The SAS was personal. They watched you specifically, studied your habits, learned your routines, then killed you at the moment of their choosing. It was hunting, methodical, and patient, conducted by men who’d perfected the art over years of jungle warfare in Malaya and Borneo. The testimony of that female fighter decades after the war ended reveals something profound about the nature of fear in combat.
The most frightening enemy isn’t necessarily the one with the biggest weapons or the most soldiers. It’s the one who makes you feel observed, studied, and vulnerable, even when nothing is happening. The SAS created that fear simply by existing, and operating the way they’d been trained.

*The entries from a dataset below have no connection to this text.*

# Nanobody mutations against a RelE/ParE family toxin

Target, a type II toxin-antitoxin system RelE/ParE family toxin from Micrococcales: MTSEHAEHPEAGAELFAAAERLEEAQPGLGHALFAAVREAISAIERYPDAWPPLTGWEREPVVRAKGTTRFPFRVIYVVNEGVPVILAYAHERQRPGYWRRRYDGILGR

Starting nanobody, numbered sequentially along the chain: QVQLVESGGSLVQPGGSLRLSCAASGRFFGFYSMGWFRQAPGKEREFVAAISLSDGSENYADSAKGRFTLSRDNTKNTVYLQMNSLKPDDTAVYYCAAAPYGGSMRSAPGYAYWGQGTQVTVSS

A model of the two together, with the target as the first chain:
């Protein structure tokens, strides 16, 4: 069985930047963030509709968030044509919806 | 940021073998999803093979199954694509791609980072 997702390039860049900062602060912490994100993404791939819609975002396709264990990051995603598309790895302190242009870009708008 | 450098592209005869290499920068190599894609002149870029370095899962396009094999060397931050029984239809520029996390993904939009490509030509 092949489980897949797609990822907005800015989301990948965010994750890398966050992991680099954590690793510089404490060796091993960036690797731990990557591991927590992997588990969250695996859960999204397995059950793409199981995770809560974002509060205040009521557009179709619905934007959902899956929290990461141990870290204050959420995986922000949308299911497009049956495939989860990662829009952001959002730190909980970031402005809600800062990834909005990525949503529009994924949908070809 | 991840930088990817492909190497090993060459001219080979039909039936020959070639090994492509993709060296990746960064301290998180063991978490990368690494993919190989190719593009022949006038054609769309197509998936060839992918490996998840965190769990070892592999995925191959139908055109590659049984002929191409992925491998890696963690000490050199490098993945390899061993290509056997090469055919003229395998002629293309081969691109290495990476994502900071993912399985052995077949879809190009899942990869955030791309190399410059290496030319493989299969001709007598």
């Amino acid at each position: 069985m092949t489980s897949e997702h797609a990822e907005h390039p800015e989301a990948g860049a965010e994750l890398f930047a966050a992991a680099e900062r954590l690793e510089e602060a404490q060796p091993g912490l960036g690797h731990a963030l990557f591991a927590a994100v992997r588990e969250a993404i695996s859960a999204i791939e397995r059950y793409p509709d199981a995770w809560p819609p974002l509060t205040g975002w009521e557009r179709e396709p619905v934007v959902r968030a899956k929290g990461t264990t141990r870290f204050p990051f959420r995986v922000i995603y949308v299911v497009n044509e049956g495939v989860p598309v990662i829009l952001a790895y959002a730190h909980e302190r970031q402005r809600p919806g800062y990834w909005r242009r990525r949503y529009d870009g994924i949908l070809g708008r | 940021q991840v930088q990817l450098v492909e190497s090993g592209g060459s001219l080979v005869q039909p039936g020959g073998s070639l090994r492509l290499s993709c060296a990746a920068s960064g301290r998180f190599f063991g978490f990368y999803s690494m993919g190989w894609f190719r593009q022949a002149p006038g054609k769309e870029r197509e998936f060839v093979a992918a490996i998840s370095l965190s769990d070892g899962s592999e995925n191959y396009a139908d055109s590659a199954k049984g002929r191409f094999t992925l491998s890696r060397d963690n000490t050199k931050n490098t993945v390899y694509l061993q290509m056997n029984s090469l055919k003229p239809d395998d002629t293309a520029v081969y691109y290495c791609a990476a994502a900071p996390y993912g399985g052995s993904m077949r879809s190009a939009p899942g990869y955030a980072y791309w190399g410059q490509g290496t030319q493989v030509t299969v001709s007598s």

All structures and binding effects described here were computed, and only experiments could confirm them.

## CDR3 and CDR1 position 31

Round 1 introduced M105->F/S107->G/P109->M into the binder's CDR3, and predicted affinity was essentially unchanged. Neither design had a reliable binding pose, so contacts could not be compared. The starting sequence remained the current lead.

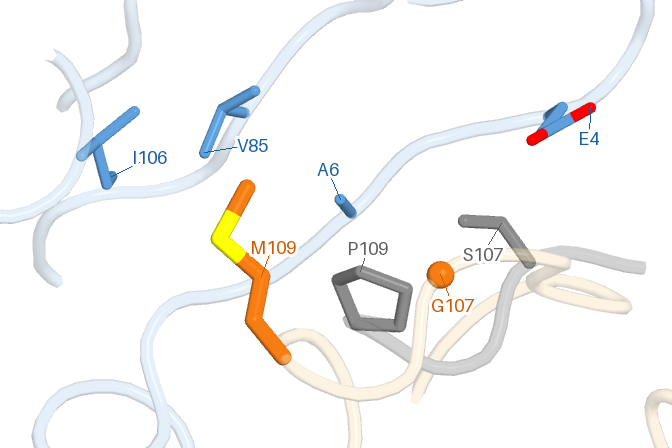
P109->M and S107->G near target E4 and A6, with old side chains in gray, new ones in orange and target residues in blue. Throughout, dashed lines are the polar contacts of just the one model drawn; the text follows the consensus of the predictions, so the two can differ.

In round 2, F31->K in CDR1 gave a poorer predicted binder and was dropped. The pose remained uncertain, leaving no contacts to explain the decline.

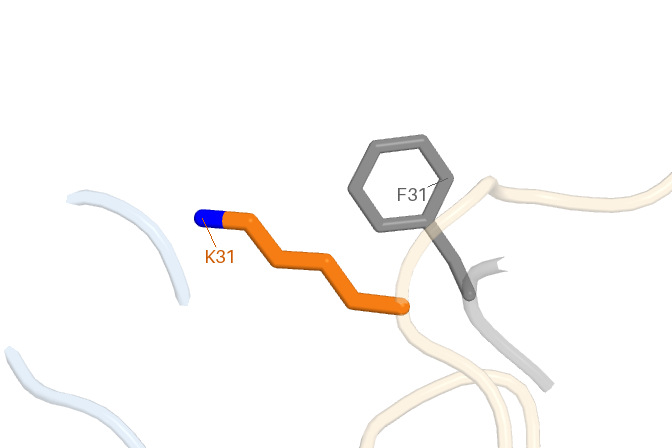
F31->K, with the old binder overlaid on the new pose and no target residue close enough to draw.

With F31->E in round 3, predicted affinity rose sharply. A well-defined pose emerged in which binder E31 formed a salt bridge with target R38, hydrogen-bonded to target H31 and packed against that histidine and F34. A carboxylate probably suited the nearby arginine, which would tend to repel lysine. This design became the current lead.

When she said they made comrades disappear, she wasn’t exaggerating. Between 1966 and 1971, hundreds of Vietkong fighters died, never knowing who killed them or how they’d been found. They walked trails they’d used safely for months. They occupied positions they believed were secure. They moved supplies through jungle they considered their own territory.
And they died because five men had been watching silently for days, waiting for exactly that moment. That’s why she feared them more than bombers or battalions. Because the SAS didn’t just kill, they made the jungle itself feel hostile and alive with unseen threat. And that fear spoken honestly decades later is the most effective testimony to their tactical mastery.